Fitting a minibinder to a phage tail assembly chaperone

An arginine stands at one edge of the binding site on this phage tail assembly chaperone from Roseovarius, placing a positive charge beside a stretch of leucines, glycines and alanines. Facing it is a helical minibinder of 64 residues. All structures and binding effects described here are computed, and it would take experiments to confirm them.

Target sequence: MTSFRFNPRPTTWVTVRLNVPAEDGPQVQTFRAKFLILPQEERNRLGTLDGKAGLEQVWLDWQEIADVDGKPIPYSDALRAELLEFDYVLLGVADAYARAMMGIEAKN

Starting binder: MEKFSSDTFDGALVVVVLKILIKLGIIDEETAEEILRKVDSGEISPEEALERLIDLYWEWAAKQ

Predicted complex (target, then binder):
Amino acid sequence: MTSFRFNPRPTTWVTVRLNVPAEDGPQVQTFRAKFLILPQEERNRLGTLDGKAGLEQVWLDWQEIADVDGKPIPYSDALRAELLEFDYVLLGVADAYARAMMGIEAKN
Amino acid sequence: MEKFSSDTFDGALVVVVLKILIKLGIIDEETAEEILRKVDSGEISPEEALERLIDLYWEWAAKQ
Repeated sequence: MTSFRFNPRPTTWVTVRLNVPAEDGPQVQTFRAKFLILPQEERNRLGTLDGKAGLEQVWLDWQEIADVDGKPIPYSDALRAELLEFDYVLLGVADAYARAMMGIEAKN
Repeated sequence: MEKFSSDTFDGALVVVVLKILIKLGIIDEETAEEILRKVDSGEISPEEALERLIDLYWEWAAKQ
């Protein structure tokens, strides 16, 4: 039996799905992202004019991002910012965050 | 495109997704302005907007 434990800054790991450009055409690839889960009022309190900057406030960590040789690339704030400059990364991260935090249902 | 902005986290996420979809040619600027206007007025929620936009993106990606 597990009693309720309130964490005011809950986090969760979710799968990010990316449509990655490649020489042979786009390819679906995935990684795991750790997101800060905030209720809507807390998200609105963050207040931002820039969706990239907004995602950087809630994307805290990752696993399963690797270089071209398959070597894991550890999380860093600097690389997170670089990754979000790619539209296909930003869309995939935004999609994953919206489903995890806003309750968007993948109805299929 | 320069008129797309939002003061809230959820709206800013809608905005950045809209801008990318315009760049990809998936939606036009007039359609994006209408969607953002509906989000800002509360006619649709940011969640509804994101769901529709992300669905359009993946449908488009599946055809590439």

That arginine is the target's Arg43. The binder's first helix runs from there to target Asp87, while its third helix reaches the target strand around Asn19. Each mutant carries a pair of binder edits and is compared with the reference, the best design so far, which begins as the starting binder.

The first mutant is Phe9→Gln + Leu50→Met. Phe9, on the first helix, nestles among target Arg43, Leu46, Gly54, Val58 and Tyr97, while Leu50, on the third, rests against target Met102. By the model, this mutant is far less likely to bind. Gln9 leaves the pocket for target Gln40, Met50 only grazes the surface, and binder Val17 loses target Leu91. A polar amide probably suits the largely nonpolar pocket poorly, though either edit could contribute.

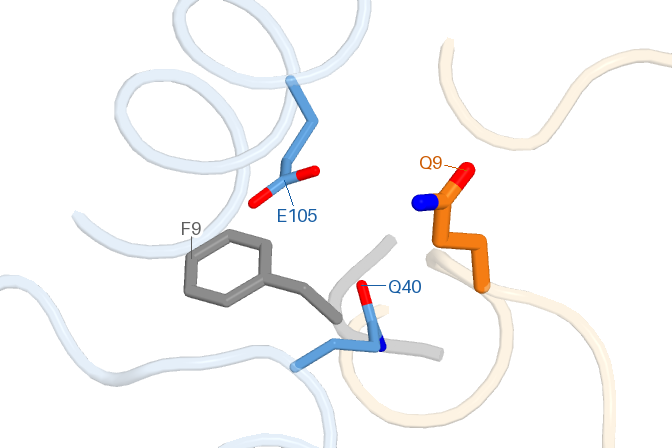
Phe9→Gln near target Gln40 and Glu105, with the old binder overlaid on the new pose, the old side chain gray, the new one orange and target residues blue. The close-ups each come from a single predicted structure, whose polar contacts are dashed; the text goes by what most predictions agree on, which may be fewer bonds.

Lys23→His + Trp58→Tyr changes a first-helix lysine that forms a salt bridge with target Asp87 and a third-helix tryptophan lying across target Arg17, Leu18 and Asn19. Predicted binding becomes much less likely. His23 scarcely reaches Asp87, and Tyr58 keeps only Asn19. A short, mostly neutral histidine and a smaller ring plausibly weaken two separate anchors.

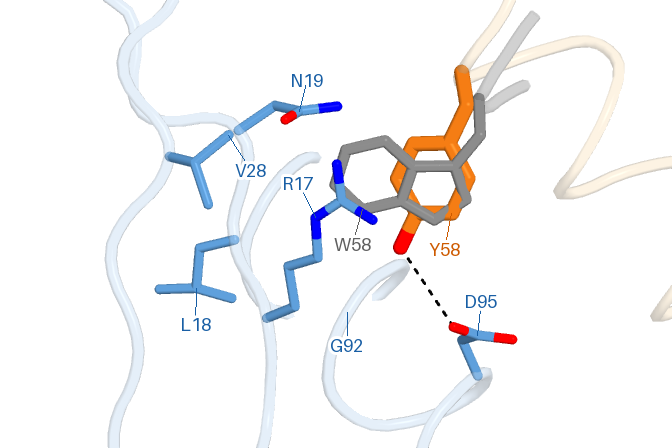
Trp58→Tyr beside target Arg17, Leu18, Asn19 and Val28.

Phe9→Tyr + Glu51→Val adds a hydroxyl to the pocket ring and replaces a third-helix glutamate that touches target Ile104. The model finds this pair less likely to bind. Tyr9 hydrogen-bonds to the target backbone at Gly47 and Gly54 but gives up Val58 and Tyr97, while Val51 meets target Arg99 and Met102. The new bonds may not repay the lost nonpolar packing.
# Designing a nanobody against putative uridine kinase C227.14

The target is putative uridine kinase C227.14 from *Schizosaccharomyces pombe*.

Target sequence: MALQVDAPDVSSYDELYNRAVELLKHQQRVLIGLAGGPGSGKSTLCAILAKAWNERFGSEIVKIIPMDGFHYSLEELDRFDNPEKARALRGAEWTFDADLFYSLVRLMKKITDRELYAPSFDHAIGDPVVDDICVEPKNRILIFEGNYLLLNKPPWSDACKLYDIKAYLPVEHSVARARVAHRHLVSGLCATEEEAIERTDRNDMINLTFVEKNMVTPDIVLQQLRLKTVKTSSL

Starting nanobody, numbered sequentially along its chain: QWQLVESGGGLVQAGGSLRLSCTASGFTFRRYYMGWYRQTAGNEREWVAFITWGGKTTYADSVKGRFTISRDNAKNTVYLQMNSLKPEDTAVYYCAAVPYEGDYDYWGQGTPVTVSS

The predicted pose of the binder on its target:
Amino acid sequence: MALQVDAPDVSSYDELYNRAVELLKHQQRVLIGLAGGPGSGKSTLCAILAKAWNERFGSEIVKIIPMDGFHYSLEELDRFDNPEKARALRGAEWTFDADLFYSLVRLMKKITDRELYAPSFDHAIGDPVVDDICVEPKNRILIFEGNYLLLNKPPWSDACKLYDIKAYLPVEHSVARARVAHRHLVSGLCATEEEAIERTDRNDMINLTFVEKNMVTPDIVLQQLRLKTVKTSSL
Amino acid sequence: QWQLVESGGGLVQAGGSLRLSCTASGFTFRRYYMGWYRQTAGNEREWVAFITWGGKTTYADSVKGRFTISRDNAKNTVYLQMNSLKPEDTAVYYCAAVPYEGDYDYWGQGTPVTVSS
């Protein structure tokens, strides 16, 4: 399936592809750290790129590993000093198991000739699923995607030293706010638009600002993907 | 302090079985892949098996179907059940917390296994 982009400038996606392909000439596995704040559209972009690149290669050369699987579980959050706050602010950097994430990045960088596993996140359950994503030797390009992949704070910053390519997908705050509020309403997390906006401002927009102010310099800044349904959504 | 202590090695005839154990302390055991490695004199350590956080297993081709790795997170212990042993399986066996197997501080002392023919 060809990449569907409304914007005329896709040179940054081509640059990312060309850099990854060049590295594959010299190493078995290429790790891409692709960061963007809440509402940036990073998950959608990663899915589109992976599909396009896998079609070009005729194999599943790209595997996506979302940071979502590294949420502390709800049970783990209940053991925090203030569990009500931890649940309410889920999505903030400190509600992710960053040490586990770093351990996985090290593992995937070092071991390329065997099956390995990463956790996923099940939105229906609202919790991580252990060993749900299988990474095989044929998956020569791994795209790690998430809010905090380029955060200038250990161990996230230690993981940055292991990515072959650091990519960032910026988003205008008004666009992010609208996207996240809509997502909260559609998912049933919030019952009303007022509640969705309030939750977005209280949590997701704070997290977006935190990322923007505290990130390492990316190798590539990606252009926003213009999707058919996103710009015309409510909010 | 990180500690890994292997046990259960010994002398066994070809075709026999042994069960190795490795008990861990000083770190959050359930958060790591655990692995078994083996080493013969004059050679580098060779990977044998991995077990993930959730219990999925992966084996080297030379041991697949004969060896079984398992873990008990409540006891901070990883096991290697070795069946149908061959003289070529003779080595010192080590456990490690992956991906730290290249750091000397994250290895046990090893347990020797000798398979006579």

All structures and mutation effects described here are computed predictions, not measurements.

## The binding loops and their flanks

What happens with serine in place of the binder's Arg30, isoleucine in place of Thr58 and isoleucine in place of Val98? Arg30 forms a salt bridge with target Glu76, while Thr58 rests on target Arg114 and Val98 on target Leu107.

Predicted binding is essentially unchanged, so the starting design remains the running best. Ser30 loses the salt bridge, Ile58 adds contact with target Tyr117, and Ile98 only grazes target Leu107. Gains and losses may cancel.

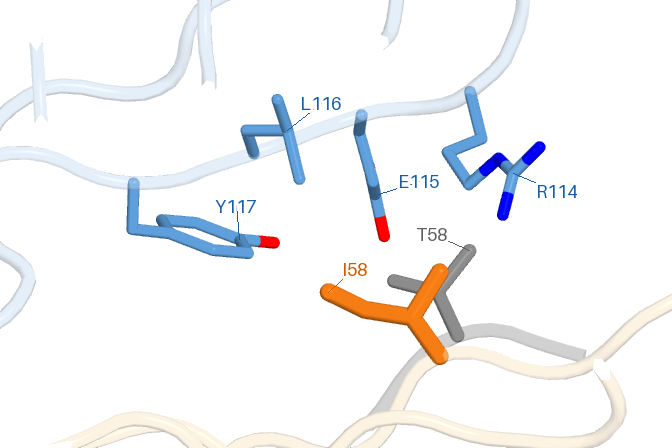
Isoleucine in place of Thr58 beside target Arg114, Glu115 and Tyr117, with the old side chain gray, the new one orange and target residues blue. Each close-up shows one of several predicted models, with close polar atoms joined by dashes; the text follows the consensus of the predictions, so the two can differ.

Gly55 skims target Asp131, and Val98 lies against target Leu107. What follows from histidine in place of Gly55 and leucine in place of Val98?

_PROBLEM DESCRIPTION_:
Scan the lines above for "That arginine is" and for "The first mutant". Repeat exactly the line holding each of them and every line in between.

_REPLY_:
That arginine is the target's Arg43. The binder's first helix runs from there to target Asp87, while its third helix reaches the target strand around Asn19. Each mutant carries a pair of binder edits and is compared with the reference, the best design so far, which begins as the starting binder.

The first mutant is Phe9→Gln + Leu50→Met. Phe9, on the first helix, nestles among target Arg43, Leu46, Gly54, Val58 and Tyr97, while Leu50, on the third, rests against target Met102. By the model, this mutant is far less likely to bind. Gln9 leaves the pocket for target Gln40, Met50 only grazes the surface, and binder Val17 loses target Leu91. A polar amide probably suits the largely nonpolar pocket poorly, though either edit could contribute.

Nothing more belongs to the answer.